Paleogeography and Tectonics
During this interval, major continental masses including Laurentia, Gondwana, Baltica, Siberia, and Avalonia occupied distinct paleolatitudes, producing complex ocean basins like the Iapetus Ocean and the Tethys Ocean. Plate motions related to the closure of the Iapetus and accretion of terranes drove orogenic events such as the Taconic orogeny and Caledonian orogeny, reshaping paleocontinental margins and influencing sediment dispersal to basins like the Canning Basin and Michigan Basin. Paleomagnetic data from cores collected in Greenland and South China inform reconstructions used by researchers at institutions like the Smithsonian Institution and the Natural History Museum, London.
Climate and Sea-Level Changes
Ordovician climates shifted from greenhouse conditions to a latest-epoch glaciation centered on southern Gondwana, associated with ice sheets on Antarctica-adjacent margins and reflected in oxygen isotope excursions recorded by carbonate sequences from Anticosti Island, Gotland, and Urals.
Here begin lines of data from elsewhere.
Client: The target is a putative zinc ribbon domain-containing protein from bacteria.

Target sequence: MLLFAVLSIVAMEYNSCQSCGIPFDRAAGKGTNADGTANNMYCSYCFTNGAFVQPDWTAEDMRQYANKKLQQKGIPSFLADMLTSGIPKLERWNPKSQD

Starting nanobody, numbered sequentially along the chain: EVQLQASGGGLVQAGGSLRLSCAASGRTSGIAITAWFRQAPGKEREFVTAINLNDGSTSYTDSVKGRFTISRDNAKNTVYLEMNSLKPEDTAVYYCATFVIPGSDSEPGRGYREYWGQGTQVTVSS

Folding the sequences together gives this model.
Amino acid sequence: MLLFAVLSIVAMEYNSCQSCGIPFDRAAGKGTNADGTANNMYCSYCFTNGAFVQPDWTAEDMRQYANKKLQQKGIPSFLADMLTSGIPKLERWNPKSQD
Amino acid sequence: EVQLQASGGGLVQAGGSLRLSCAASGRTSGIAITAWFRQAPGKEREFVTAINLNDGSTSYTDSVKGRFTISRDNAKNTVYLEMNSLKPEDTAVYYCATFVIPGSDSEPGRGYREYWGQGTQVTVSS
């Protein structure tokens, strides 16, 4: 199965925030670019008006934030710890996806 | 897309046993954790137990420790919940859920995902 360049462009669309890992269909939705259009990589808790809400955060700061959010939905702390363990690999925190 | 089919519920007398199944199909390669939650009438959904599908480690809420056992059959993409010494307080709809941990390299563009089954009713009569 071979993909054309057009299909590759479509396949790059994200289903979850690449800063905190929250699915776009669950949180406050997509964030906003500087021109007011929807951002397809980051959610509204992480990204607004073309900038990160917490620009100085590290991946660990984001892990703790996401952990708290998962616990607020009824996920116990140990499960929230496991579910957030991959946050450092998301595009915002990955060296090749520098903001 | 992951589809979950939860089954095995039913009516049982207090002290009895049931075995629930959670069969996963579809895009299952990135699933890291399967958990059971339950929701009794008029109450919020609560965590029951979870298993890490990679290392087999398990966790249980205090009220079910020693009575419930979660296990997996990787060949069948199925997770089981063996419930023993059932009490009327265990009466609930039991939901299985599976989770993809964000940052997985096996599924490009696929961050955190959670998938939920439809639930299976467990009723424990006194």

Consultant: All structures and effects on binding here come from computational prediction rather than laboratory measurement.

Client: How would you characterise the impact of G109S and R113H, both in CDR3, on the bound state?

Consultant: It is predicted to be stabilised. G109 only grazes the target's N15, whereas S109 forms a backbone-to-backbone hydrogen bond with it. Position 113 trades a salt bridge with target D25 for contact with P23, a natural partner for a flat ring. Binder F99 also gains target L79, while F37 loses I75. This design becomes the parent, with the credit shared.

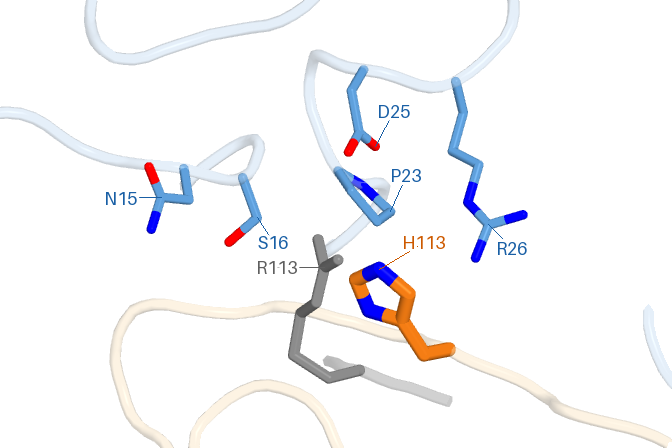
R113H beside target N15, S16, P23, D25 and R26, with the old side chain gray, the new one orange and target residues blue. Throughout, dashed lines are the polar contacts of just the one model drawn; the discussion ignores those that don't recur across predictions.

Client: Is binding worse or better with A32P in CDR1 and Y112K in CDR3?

Eustatic sea-level rise produced epicontinental seas over Laurentia and parts of Baltica, while Hirnantian glacioeustasy drove regression and extinction pulses documented in cores from the Gorce Mountains and the Paris Basin. Paleoclimate interpretations draw on studies by the Royal Society-affiliated researchers and data compiled by the Intergovernmental Panel on Climate Change-style syntheses for deep-time.
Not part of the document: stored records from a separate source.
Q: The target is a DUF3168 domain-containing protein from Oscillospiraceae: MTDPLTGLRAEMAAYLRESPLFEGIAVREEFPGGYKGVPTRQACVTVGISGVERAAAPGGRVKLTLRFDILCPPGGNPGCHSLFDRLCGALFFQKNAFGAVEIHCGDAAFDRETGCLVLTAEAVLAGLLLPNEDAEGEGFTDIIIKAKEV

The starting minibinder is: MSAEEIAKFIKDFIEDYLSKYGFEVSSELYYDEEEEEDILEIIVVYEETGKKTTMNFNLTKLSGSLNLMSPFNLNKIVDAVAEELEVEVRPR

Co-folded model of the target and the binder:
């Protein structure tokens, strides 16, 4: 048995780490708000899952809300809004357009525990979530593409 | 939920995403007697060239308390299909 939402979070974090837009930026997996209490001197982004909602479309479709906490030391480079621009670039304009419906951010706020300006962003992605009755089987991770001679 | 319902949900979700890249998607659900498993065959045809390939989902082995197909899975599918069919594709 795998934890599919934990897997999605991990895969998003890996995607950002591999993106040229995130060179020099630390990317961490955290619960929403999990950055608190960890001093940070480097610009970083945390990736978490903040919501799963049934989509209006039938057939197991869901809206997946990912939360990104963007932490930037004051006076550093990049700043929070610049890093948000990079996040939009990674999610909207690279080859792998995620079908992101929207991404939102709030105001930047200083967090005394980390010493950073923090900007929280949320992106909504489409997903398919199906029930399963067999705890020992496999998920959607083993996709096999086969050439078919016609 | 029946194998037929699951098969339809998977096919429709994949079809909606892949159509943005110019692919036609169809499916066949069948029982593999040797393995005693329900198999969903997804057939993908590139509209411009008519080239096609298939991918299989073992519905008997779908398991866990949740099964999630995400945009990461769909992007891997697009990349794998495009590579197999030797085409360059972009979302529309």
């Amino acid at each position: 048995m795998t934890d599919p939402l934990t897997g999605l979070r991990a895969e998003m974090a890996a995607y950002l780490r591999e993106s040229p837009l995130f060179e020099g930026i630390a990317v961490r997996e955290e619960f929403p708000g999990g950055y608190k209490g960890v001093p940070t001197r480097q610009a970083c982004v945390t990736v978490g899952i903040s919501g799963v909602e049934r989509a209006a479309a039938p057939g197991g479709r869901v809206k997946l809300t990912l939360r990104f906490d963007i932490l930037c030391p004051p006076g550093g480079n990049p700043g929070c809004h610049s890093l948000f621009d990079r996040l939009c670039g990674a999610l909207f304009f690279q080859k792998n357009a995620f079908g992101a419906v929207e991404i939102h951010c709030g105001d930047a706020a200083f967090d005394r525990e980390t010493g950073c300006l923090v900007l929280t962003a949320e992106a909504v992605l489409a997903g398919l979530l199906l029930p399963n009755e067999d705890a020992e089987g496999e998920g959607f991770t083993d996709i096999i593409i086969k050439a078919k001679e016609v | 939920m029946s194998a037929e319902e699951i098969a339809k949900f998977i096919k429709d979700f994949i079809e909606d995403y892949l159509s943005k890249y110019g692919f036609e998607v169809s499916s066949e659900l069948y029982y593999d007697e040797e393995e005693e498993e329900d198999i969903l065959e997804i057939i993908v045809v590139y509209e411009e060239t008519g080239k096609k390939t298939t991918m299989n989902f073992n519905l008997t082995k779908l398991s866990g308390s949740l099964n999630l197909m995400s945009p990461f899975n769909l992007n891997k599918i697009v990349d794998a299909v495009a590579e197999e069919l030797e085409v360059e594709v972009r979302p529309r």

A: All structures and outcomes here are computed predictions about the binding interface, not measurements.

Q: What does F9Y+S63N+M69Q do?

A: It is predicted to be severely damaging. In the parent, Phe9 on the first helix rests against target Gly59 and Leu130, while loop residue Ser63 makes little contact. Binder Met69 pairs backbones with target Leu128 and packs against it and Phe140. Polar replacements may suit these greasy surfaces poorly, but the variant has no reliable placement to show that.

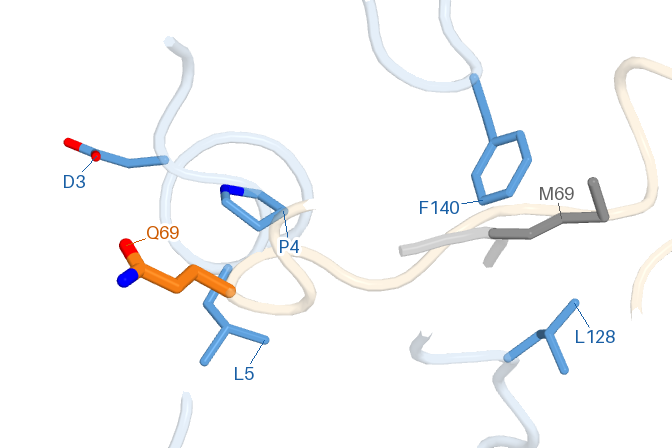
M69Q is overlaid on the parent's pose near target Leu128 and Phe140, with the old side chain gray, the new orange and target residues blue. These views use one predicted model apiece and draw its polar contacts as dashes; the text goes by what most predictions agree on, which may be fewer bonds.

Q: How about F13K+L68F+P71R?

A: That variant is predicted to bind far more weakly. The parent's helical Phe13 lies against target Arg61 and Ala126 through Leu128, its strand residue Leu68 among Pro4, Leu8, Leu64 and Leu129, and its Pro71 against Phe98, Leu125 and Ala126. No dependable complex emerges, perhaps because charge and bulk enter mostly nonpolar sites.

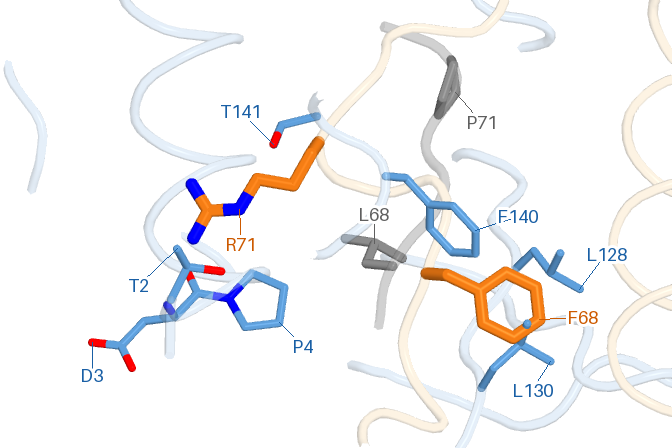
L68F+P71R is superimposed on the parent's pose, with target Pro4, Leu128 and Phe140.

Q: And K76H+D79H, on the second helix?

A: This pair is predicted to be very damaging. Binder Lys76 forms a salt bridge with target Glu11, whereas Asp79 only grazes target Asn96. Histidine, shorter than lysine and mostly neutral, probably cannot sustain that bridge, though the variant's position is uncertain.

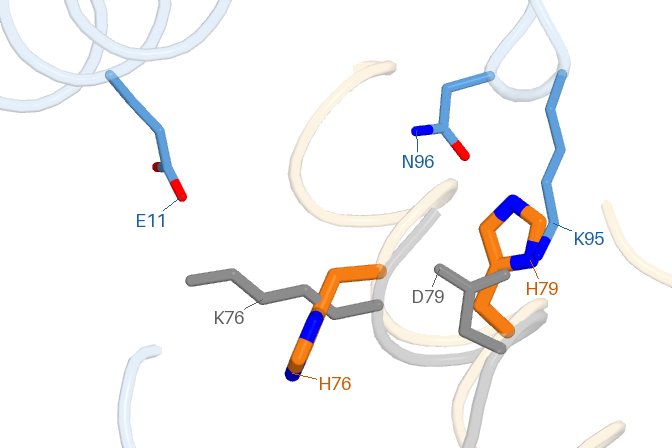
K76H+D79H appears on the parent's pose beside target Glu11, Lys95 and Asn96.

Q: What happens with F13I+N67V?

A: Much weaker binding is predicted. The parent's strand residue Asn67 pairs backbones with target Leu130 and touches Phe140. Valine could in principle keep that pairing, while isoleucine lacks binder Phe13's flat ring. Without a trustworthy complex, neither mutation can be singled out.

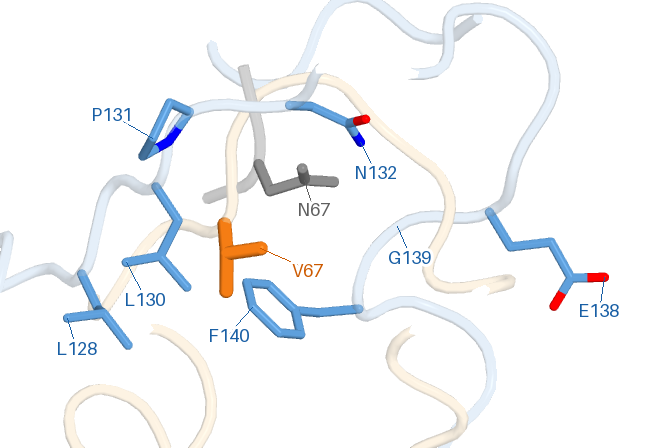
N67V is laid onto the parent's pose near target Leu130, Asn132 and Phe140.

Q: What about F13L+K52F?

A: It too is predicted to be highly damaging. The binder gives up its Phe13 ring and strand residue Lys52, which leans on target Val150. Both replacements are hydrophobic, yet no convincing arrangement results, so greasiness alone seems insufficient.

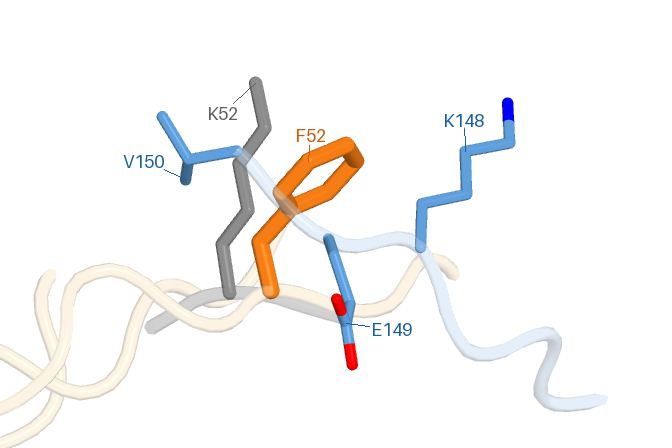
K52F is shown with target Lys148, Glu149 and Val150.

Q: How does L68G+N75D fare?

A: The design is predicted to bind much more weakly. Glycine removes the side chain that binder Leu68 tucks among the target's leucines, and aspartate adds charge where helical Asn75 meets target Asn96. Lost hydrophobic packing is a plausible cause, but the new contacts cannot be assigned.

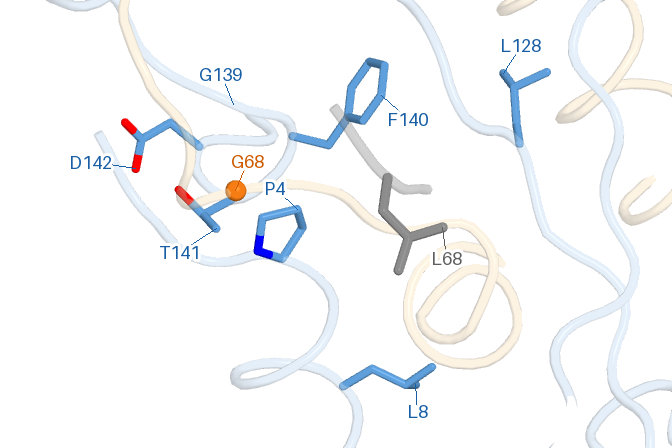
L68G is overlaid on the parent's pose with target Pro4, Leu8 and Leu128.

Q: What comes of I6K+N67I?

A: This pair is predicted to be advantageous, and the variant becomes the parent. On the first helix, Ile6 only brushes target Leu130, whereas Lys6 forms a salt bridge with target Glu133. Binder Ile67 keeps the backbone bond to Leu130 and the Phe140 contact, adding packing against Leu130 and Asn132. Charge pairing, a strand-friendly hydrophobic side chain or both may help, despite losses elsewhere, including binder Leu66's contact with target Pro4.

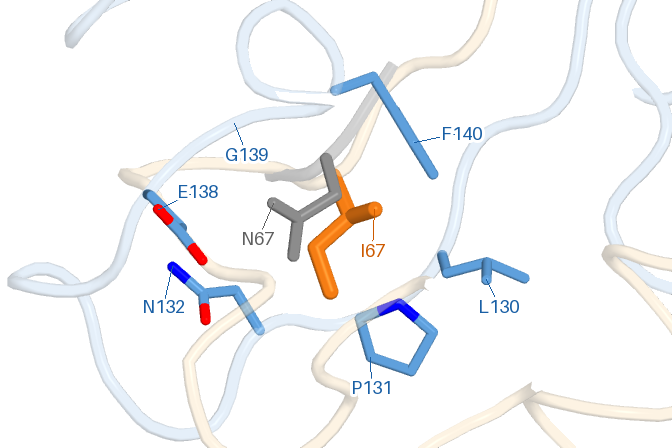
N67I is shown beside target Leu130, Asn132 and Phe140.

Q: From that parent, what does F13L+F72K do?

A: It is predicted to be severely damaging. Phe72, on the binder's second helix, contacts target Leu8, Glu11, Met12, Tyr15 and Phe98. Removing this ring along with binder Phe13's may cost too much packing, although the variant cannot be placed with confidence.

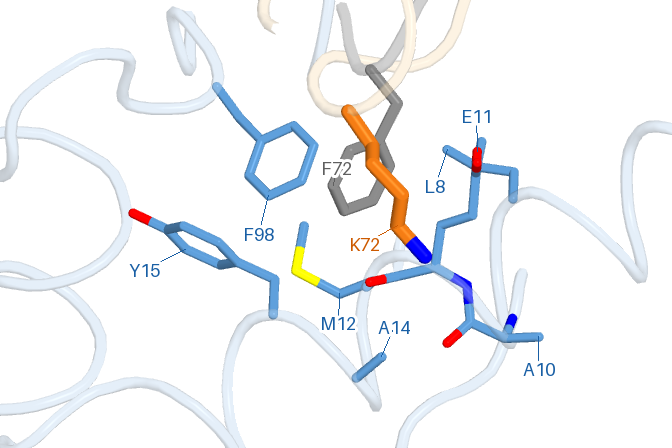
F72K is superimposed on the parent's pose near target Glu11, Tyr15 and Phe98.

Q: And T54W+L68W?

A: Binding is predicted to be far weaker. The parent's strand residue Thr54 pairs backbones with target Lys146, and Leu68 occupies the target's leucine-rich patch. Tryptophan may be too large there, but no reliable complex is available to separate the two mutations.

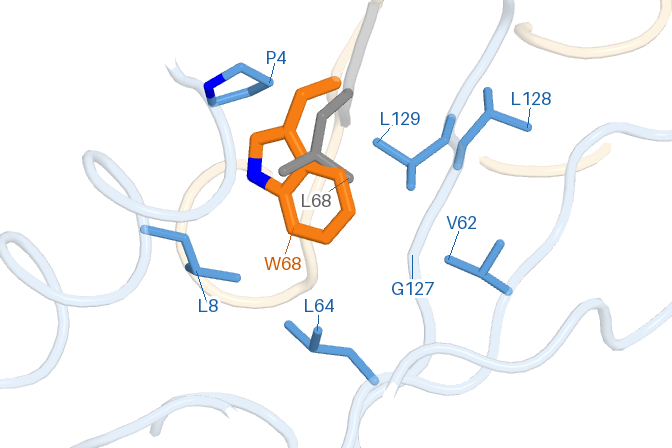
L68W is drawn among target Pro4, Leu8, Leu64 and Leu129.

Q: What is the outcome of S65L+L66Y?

Biodiversity and Major Faunal Events
The period experienced the Great Ordovician Biodiversification Event (GOBE), with explosive diversification among brachiopods, bryozoans, cephalopods, trilobites, echinoderms, and graptolites across shelves and slopes exemplified by assemblages from Burgess Shale-age equivalent localities and Fezouata biotas. Nektonic cephalopods radiated alongside reef frameworks dominated by calcifying organisms documented in the Karoo Basin and Wenlock-adjacent successions. The Hirnantian glaciation coincided with a mass extinction event impacting benthic faunas, studied through faunal turnover records curated in museums such as the Natural History Museum of Los Angeles County and the National Museum of Natural History (France).
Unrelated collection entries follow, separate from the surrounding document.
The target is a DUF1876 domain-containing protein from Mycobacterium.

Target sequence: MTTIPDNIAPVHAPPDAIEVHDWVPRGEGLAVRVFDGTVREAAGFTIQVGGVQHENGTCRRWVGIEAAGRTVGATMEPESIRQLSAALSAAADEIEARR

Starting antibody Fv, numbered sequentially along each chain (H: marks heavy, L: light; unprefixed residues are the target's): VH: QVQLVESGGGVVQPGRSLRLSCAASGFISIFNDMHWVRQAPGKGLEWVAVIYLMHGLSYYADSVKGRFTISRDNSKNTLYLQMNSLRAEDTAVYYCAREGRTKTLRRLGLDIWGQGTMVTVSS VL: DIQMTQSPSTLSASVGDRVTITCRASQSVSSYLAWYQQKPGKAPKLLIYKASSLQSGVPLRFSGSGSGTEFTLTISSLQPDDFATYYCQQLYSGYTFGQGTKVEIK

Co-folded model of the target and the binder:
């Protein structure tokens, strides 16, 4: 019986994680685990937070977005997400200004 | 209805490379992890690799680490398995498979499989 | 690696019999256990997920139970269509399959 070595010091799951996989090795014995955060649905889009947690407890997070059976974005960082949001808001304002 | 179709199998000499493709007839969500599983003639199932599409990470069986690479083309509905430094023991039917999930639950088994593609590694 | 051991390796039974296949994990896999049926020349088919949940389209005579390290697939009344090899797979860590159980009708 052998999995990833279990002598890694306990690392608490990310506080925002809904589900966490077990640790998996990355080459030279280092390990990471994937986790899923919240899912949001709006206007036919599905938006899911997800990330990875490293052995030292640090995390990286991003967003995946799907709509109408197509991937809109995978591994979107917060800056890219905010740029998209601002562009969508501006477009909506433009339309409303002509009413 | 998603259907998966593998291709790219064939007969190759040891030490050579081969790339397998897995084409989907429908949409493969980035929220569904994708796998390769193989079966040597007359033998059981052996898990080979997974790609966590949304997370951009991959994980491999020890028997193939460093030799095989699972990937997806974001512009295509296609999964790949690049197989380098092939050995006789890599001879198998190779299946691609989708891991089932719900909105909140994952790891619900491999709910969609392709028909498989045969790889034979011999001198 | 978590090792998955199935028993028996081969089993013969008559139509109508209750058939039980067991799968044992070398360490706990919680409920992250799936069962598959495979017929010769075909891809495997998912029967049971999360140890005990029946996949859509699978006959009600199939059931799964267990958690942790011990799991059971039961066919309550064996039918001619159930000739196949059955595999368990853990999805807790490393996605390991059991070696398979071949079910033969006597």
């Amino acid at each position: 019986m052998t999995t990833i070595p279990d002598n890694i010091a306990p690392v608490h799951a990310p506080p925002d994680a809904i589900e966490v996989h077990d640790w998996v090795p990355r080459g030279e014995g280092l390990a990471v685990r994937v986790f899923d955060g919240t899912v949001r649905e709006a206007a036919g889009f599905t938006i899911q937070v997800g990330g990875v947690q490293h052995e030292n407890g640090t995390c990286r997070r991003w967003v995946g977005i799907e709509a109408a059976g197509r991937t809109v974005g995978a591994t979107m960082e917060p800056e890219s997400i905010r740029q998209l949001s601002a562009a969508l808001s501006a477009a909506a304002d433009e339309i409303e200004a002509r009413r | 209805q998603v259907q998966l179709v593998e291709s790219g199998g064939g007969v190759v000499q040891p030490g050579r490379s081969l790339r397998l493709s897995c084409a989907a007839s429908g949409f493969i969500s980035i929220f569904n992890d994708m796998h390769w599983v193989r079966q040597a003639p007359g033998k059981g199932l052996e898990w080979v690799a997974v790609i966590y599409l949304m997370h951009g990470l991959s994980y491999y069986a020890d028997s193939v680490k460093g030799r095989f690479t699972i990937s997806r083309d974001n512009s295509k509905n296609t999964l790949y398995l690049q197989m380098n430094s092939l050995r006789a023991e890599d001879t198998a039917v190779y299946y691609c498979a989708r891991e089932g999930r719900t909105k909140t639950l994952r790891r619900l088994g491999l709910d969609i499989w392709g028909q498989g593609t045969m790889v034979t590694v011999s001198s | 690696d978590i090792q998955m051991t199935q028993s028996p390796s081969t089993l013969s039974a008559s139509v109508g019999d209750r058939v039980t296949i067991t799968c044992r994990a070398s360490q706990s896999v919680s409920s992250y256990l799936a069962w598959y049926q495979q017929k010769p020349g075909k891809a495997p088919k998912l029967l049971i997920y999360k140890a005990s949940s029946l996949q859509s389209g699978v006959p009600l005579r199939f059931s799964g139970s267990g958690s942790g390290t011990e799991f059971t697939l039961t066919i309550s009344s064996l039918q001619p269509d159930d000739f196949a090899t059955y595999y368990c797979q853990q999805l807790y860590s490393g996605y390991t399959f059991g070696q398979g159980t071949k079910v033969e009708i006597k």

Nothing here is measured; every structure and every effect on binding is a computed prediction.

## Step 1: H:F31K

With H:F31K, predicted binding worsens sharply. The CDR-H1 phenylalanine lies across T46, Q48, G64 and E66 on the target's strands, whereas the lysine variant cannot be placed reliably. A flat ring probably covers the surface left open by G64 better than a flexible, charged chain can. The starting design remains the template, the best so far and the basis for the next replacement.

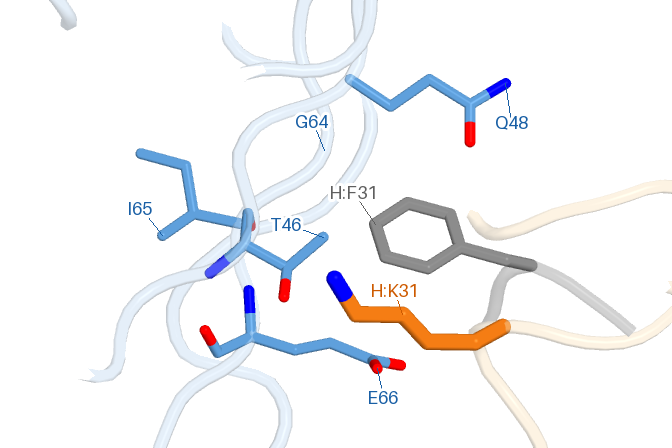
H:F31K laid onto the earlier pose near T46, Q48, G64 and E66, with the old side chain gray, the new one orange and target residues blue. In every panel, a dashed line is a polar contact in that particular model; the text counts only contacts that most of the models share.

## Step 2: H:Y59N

Sedimentation and Lithofacies
Ordovician successions display carbonate platforms, siliciclastic wedges, black shale basins, and ash-rich tuffs, preserved in sequences like the Bromide Formation, Mawddach Group, and the Listvenite-bearing intervals. Lithofacies include carbonate mudstones, packstones, storm deposits, and slope-derived turbidites documented in the Ouachita Mountains and Sierra Madre Occidental. Volcaniclastic inputs associated with arc systems and ash beds provided key chronostratigraphic markers in regions studied by the United States Geological Survey and the Geological Survey of Canada.
Economic Resources and Paleontological Sites
Ordovician strata host petroleum reservoirs in basins such as the Michigan Basin and mineral deposits including lead‑zinc‑barite in the Mississippi Valley Type deposits and stratabound phosphorite exploited in parts of Morocco and China. Notable paleontological sites yielding exceptional preservation include Fezouata, Burgess Shale-equivalent localities, and classic fossil-producing sections on Anticosti Island and in the Welsh Basin, which are curated by institutions including the Royal Tyrrell Museum and the Natural History Museum, London. Ongoing fieldwork by teams from universities such as Yale University, University of Cambridge, and University of Copenhagen continues to expand knowledge of Ordovician ecosystems.